### EXERCISE
What should be copied is the stretch of entries below from the line with "K to Y at position 58, with" up to and including the line with "Q: What about I", exactly and without images.

====== TASK MATERIAL ======

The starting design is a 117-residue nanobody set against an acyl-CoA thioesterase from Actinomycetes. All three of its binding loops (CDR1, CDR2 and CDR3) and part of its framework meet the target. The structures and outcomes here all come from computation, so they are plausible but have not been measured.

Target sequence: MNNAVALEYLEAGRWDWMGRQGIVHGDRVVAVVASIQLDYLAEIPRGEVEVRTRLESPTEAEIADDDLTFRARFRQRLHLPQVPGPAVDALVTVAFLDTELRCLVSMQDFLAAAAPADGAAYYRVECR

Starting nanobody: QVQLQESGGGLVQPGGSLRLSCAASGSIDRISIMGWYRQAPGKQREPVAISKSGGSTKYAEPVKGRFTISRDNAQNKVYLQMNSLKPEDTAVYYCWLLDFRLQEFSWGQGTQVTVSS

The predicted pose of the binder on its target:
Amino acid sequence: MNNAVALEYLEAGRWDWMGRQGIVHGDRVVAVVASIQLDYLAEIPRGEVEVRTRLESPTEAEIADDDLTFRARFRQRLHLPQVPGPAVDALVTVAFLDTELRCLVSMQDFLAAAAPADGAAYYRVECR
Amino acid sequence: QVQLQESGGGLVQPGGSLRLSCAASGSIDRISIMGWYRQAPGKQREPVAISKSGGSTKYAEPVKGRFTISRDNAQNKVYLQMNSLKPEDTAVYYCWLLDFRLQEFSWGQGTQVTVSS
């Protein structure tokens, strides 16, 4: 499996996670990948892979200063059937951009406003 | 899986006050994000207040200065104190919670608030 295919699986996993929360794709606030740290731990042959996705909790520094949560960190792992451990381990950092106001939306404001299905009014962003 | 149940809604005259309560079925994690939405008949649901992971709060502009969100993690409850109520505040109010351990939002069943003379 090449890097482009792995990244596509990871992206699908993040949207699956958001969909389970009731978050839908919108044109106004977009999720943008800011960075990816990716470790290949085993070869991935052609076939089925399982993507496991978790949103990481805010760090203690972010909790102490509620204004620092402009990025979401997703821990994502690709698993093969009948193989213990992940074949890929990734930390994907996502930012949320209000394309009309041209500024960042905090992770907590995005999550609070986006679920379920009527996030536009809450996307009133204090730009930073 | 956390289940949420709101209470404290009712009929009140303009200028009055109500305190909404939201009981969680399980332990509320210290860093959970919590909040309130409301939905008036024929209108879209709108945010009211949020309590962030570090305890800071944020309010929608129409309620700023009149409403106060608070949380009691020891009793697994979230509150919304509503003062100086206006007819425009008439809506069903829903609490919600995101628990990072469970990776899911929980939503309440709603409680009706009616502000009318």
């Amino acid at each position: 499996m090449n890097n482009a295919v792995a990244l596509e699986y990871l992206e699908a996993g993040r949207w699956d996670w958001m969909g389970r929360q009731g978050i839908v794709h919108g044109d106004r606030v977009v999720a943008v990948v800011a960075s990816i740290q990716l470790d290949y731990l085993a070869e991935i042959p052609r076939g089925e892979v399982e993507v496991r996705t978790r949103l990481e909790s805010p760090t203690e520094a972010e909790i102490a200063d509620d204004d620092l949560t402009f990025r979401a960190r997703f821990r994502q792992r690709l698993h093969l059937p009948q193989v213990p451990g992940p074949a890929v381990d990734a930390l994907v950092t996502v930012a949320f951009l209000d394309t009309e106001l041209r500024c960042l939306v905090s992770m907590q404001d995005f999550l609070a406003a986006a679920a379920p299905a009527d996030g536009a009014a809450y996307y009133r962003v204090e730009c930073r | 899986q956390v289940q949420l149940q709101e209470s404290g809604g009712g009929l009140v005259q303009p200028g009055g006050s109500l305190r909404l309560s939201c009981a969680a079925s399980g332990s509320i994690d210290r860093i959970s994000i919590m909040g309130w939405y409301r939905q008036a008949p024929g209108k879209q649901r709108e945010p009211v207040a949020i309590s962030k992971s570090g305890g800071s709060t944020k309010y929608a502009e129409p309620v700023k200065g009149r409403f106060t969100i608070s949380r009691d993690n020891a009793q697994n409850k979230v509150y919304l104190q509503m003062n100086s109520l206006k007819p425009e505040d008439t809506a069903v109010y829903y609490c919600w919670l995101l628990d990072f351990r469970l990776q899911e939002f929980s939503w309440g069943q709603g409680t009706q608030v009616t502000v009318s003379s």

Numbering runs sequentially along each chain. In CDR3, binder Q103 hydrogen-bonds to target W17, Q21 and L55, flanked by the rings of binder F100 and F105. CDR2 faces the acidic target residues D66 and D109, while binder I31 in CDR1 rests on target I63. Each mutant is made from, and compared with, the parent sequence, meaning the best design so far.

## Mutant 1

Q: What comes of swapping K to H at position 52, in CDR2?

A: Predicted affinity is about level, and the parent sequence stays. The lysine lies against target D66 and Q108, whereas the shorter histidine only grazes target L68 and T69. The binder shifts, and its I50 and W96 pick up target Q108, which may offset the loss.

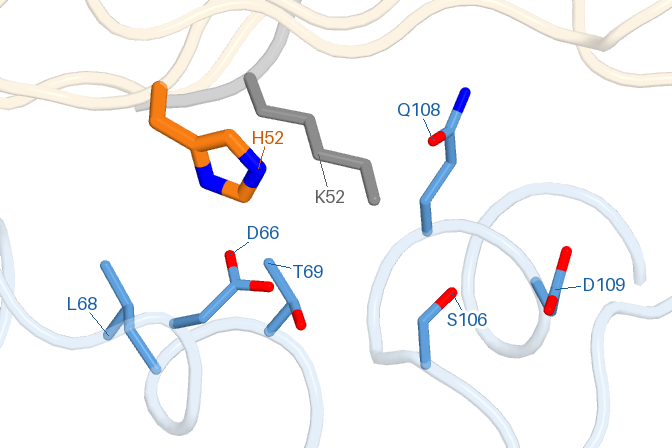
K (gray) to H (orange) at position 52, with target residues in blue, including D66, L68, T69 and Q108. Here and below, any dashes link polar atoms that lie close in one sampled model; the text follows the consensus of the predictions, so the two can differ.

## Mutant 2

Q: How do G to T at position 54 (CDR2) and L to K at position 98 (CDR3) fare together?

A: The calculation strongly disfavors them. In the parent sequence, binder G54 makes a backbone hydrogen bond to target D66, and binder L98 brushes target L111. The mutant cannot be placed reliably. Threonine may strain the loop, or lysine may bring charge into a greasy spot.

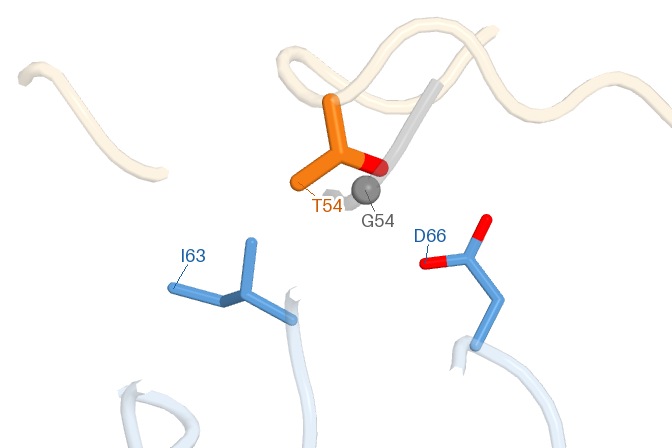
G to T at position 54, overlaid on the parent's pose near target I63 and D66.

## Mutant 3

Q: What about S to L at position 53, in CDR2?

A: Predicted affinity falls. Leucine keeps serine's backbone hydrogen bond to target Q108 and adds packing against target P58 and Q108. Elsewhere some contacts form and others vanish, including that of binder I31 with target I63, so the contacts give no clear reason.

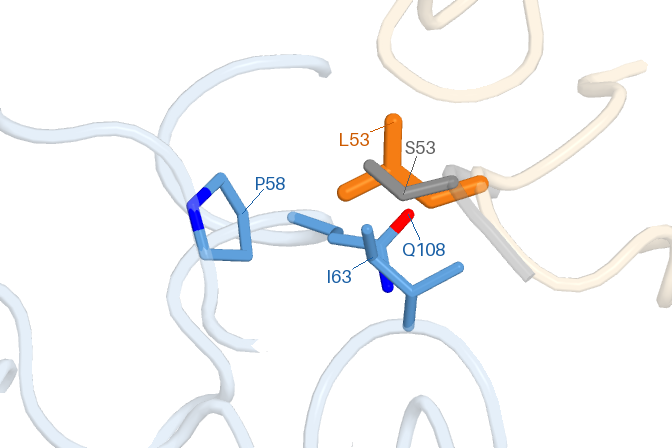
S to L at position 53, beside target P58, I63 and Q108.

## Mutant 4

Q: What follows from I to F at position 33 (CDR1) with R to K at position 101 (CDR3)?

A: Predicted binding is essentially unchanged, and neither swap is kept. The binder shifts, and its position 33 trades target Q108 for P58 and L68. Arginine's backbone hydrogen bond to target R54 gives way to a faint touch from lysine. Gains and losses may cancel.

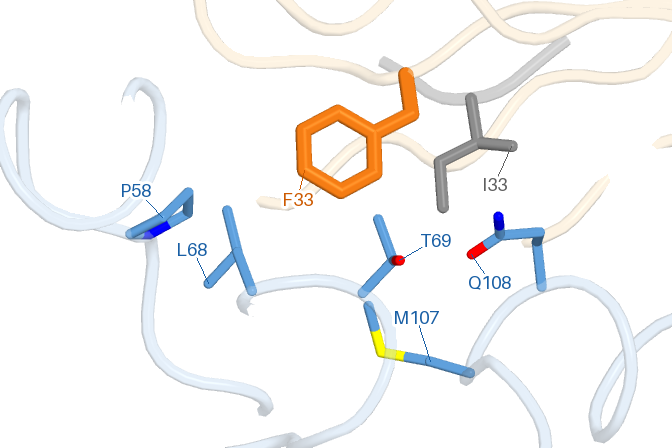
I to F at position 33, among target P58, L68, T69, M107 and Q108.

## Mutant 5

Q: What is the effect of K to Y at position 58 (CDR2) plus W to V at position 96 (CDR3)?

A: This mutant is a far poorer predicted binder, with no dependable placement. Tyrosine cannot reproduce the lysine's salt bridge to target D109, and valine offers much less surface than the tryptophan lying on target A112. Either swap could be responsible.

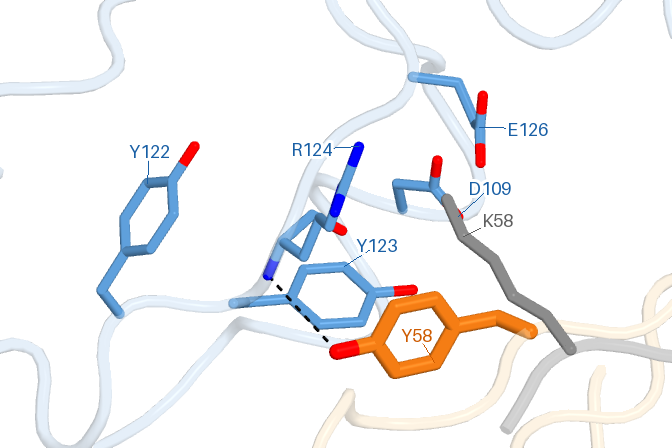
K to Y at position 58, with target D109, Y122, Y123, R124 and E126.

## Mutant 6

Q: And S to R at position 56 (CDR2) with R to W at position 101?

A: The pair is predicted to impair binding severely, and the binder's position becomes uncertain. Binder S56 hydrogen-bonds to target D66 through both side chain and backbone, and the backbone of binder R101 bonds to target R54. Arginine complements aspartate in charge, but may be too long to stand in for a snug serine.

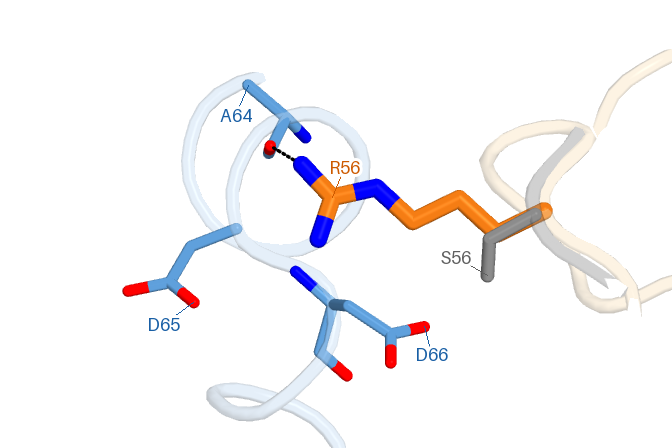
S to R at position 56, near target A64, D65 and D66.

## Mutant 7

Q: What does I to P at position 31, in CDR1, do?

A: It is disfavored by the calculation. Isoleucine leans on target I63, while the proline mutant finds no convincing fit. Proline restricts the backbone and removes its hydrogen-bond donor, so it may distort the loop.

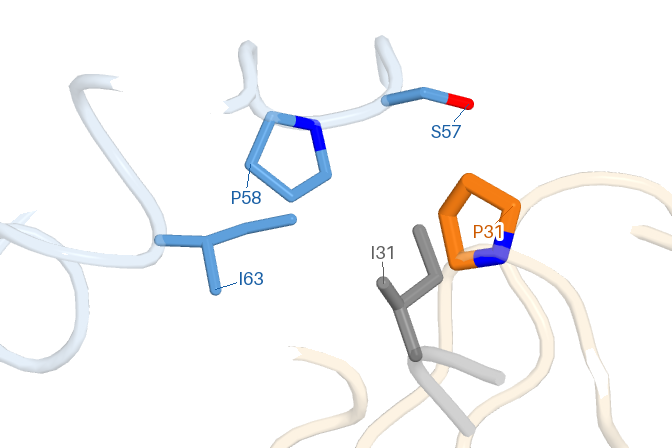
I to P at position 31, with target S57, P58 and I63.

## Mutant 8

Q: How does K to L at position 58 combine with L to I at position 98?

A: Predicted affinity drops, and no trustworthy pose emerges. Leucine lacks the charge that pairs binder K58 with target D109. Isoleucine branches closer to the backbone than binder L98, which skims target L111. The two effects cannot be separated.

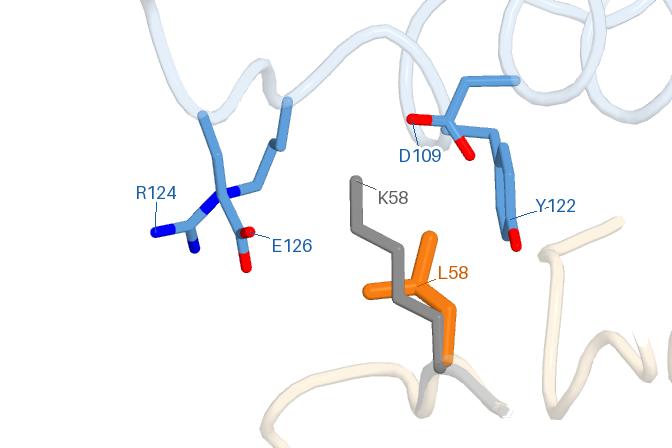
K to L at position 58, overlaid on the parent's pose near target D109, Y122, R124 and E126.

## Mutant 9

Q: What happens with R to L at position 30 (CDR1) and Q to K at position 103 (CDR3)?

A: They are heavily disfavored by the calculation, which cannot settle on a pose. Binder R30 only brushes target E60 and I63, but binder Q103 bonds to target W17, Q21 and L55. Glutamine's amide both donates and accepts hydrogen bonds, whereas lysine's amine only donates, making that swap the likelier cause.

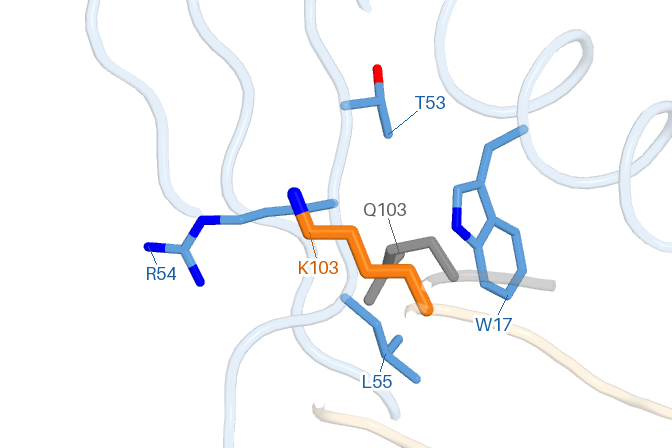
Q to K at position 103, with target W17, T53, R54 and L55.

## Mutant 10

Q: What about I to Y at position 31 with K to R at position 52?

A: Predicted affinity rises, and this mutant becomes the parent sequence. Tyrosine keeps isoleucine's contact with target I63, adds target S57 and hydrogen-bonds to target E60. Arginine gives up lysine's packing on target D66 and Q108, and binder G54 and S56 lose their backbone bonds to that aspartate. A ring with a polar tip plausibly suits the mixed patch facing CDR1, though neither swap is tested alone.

======

### YOUR RESPONSE
K to Y at position 58, with target D109, Y122, Y123, R124 and E126.

## Mutant 6

Q: And S to R at position 56 (CDR2) with R to W at position 101?

A: The pair is predicted to impair binding severely, and the binder's position becomes uncertain. Binder S56 hydrogen-bonds to target D66 through both side chain and backbone, and the backbone of binder R101 bonds to target R54. Arginine complements aspartate in charge, but may be too long to stand in for a snug serine.

S to R at position 56, near target A64, D65 and D66.

## Mutant 7

Q: What does I to P at position 31, in CDR1, do?

A: It is disfavored by the calculation. Isoleucine leans on target I63, while the proline mutant finds no convincing fit. Proline restricts the backbone and removes its hydrogen-bond donor, so it may distort the loop.

I to P at position 31, with target S57, P58 and I63.

## Mutant 8

Q: How does K to L at position 58 combine with L to I at position 98?

A: Predicted affinity drops, and no trustworthy pose emerges. Leucine lacks the charge that pairs binder K58 with target D109. Isoleucine branches closer to the backbone than binder L98, which skims target L111. The two effects cannot be separated.

K to L at position 58, overlaid on the parent's pose near target D109, Y122, R124 and E126.

## Mutant 9

Q: What happens with R to L at position 30 (CDR1) and Q to K at position 103 (CDR3)?

A: They are heavily disfavored by the calculation, which cannot settle on a pose. Binder R30 only brushes target E60 and I63, but binder Q103 bonds to target W17, Q21 and L55. Glutamine's amide both donates and accepts hydrogen bonds, whereas lysine's amine only donates, making that swap the likelier cause.

Q to K at position 103, with target W17, T53, R54 and L55.

## Mutant 10

Q: What about I to Y at position 31 with K to R at position 52?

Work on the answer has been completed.